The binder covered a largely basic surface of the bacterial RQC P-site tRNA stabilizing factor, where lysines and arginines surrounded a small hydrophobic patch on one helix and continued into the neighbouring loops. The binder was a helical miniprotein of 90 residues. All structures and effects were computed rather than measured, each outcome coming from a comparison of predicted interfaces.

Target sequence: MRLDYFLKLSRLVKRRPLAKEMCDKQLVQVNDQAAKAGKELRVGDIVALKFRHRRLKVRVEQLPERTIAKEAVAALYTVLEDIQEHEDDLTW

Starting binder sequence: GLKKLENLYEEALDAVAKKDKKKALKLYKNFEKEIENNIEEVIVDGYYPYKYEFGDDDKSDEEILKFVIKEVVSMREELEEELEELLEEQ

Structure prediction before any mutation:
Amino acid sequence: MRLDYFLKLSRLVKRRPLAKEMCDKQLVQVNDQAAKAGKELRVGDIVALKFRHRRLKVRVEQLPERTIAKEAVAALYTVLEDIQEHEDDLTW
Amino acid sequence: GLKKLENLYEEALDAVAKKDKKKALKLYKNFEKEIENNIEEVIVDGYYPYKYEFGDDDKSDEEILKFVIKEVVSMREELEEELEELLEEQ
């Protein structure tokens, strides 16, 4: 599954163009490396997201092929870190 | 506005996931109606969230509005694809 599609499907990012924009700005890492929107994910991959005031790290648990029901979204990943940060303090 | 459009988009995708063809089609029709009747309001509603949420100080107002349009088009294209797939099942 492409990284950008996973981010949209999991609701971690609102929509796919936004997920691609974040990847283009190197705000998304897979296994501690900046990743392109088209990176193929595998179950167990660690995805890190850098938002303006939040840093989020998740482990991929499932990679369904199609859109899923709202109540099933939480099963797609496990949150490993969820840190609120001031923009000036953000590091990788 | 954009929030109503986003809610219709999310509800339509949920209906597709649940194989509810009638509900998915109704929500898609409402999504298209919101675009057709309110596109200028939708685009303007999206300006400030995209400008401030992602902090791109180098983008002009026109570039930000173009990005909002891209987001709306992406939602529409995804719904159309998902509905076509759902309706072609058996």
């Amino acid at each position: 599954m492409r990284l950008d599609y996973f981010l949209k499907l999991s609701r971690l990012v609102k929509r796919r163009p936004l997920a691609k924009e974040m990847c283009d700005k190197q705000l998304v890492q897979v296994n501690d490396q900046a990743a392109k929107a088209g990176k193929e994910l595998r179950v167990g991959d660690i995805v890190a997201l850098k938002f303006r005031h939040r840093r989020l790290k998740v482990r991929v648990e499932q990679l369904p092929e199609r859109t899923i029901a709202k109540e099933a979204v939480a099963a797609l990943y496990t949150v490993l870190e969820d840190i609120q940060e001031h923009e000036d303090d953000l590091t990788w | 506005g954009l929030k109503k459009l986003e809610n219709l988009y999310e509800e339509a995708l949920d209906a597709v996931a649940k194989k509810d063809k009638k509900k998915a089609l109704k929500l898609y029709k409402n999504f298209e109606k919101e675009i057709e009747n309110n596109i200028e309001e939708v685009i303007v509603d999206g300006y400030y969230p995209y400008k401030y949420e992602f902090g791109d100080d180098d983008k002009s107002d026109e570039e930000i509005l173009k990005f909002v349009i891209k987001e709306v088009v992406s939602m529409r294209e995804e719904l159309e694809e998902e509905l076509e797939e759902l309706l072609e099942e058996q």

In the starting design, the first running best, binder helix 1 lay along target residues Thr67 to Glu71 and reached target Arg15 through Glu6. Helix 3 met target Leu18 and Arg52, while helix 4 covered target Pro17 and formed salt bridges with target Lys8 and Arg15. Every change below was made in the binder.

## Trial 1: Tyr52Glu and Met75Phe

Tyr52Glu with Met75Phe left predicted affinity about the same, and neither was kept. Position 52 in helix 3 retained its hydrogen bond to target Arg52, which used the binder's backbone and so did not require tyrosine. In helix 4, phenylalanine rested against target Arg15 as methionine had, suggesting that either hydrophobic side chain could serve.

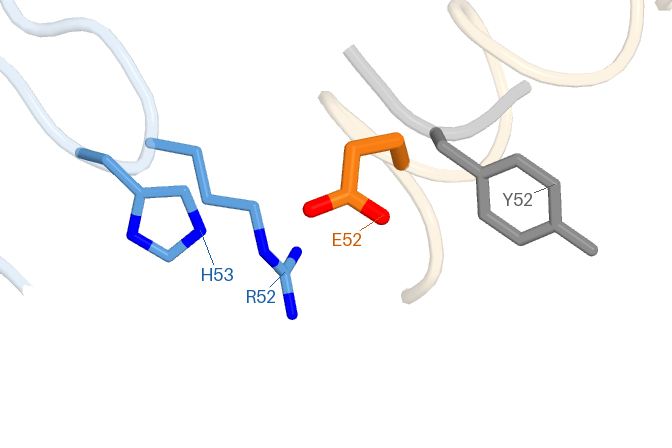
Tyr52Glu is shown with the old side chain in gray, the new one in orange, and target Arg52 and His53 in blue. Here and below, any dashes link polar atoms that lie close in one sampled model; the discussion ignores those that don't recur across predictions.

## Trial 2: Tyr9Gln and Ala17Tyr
########
Assignment. Would you retype the lines above from the one with "acid at each" down to the one with "## Trial 1: Tyr52Glu and Met75Phe", word for word, both ends included and no other lines?

Response to the task.
């Amino acid at each position: 599954m492409r990284l950008d599609y996973f981010l949209k499907l999991s609701r971690l990012v609102k929509r796919r163009p936004l997920a691609k924009e974040m990847c283009d700005k190197q705000l998304v890492q897979v296994n501690d490396q900046a990743a392109k929107a088209g990176k193929e994910l595998r179950v167990g991959d660690i995805v890190a997201l850098k938002f303006r005031h939040r840093r989020l790290k998740v482990r991929v648990e499932q990679l369904p092929e199609r859109t899923i029901a709202k109540e099933a979204v939480a099963a797609l990943y496990t949150v490993l870190e969820d840190i609120q940060e001031h923009e000036d303090d953000l590091t990788w | 506005g954009l929030k109503k459009l986003e809610n219709l988009y999310e509800e339509a995708l949920d209906a597709v996931a649940k194989k509810d063809k009638k509900k998915a089609l109704k929500l898609y029709k409402n999504f298209e109606k919101e675009i057709e009747n309110n596109i200028e309001e939708v685009i303007v509603d999206g300006y400030y969230p995209y400008k401030y949420e992602f902090g791109d100080d180098d983008k002009s107002d026109e570039e930000i509005l173009k990005f909002v349009i891209k987001e709306v088009v992406s939602m529409r294209e995804e719904l159309e694809e998902e509905l076509e797939e759902l309706l072609e099942e058996q």

In the starting design, the first running best, binder helix 1 lay along target residues Thr67 to Glu71 and reached target Arg15 through Glu6. Helix 3 met target Leu18 and Arg52, while helix 4 covered target Pro17 and formed salt bridges with target Lys8 and Arg15. Every change below was made in the binder.

## Trial 1: Tyr52Glu and Met75Phe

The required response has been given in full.